++++ Provided information ++++

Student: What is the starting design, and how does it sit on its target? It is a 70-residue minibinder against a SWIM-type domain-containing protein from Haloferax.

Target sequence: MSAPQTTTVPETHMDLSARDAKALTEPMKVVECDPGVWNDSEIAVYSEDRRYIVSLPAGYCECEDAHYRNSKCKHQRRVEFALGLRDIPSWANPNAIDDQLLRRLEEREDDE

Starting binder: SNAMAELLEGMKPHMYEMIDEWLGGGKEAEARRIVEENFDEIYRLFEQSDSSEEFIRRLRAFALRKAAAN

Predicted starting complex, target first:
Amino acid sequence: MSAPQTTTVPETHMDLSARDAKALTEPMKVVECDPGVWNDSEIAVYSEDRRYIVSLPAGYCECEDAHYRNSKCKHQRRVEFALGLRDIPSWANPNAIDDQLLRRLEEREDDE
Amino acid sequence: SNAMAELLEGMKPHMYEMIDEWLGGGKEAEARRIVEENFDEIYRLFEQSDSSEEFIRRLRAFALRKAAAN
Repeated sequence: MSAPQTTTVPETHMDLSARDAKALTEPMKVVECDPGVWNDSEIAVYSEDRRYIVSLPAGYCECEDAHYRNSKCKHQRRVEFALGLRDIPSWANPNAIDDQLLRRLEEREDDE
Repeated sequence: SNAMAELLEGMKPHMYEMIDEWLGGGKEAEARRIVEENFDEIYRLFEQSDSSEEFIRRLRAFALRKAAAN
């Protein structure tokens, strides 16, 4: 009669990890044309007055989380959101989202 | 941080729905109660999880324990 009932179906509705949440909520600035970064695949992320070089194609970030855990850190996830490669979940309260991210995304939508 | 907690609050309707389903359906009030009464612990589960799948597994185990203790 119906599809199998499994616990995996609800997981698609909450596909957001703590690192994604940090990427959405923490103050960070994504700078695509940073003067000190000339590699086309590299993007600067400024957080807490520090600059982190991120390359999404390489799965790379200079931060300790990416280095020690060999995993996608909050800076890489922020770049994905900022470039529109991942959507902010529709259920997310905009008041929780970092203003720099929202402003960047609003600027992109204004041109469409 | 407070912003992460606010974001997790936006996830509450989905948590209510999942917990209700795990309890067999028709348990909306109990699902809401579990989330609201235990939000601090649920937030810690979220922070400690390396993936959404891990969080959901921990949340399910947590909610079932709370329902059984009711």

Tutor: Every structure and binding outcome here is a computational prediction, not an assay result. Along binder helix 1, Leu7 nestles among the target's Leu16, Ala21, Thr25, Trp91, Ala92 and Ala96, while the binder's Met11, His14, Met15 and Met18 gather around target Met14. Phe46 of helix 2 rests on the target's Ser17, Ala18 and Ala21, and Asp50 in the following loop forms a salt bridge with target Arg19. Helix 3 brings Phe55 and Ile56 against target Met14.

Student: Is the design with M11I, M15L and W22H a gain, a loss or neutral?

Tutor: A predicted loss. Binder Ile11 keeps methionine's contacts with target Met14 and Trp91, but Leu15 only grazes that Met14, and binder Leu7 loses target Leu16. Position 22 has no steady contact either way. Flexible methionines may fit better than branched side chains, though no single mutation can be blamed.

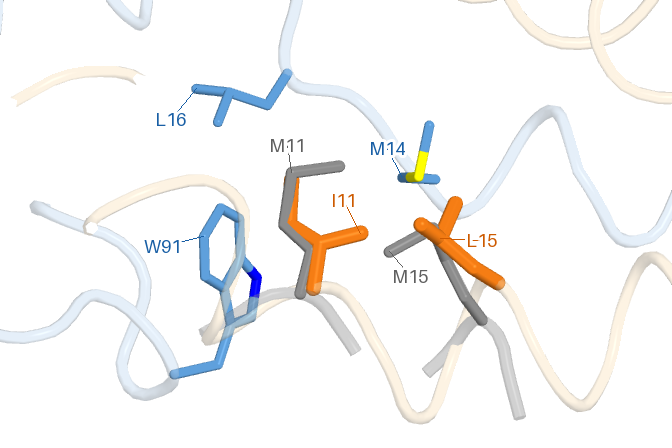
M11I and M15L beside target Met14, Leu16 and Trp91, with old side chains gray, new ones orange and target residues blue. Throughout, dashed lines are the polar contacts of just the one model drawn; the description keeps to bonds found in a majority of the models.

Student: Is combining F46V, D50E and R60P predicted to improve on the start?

++++

Aim of the task
Every line of the material above that includes the string "Student" is required.

Written answer
Student: What is the starting design, and how does it sit on its target? It is a 70-residue minibinder against a SWIM-type domain-containing protein from Haloferax.
Student: Is the design with M11I, M15L and W22H a gain, a loss or neutral?
Student: Is combining F46V, D50E and R60P predicted to improve on the start?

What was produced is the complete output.